■ **PROBLEM TO SOLVE**: Starting with the first line of the data that follows, transcribe every line verbatim until the line containing "This is the" has been transcribed.

[TASK MATERIAL]

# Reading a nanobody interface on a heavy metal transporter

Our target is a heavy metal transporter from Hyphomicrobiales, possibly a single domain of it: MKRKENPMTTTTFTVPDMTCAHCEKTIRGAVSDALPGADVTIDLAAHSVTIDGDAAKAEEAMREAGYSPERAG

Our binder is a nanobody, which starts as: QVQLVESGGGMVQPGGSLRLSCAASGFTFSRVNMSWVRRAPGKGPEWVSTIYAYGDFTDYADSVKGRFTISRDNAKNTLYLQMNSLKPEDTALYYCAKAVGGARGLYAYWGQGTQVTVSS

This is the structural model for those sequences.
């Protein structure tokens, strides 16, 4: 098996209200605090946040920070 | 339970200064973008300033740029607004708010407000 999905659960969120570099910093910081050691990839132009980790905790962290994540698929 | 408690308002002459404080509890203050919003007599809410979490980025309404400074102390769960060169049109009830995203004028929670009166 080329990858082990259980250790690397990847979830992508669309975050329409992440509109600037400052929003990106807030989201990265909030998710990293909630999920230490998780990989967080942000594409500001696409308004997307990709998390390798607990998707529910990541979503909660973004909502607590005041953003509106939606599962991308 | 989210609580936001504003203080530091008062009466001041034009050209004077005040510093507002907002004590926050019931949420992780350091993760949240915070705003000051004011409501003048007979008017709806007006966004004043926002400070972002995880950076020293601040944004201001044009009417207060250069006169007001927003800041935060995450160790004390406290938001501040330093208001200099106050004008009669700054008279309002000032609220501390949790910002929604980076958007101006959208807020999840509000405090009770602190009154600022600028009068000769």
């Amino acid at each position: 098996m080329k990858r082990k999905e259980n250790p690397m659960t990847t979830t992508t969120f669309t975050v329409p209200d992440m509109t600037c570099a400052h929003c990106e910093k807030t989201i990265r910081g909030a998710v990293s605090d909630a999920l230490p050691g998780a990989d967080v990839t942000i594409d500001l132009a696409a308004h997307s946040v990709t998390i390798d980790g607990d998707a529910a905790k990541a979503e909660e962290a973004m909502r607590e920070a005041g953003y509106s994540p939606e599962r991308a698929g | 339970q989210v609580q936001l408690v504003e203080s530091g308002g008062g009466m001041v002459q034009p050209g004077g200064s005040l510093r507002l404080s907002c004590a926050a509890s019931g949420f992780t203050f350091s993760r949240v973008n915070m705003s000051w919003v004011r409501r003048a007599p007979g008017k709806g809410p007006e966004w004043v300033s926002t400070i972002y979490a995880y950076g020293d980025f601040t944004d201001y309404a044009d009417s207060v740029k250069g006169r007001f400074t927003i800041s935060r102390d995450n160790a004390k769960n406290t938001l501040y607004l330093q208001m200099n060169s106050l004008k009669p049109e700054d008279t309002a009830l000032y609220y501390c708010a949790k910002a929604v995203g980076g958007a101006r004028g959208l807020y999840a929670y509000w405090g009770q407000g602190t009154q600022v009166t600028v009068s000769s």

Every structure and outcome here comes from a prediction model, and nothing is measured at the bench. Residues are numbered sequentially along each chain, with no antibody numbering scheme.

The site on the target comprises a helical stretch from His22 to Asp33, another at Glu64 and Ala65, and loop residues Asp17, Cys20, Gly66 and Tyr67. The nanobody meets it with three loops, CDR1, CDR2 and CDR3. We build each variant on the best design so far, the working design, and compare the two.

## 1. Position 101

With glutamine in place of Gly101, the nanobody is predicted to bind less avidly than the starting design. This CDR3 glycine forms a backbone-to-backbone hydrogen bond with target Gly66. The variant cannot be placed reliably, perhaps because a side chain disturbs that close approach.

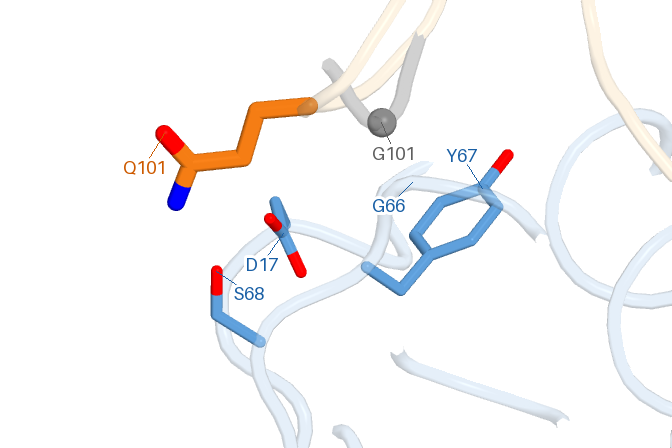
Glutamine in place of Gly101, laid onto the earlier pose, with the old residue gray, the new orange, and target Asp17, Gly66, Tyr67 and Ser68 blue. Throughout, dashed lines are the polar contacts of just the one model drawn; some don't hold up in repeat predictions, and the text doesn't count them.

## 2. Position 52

[/TASK MATERIAL]

■ **RESPONSE**:
# Reading a nanobody interface on a heavy metal transporter

Our target is a heavy metal transporter from Hyphomicrobiales, possibly a single domain of it: MKRKENPMTTTTFTVPDMTCAHCEKTIRGAVSDALPGADVTIDLAAHSVTIDGDAAKAEEAMREAGYSPERAG

Our binder is a nanobody, which starts as: QVQLVESGGGMVQPGGSLRLSCAASGFTFSRVNMSWVRRAPGKGPEWVSTIYAYGDFTDYADSVKGRFTISRDNAKNTLYLQMNSLKPEDTALYYCAKAVGGARGLYAYWGQGTQVTVSS

This is the structural model for those sequences.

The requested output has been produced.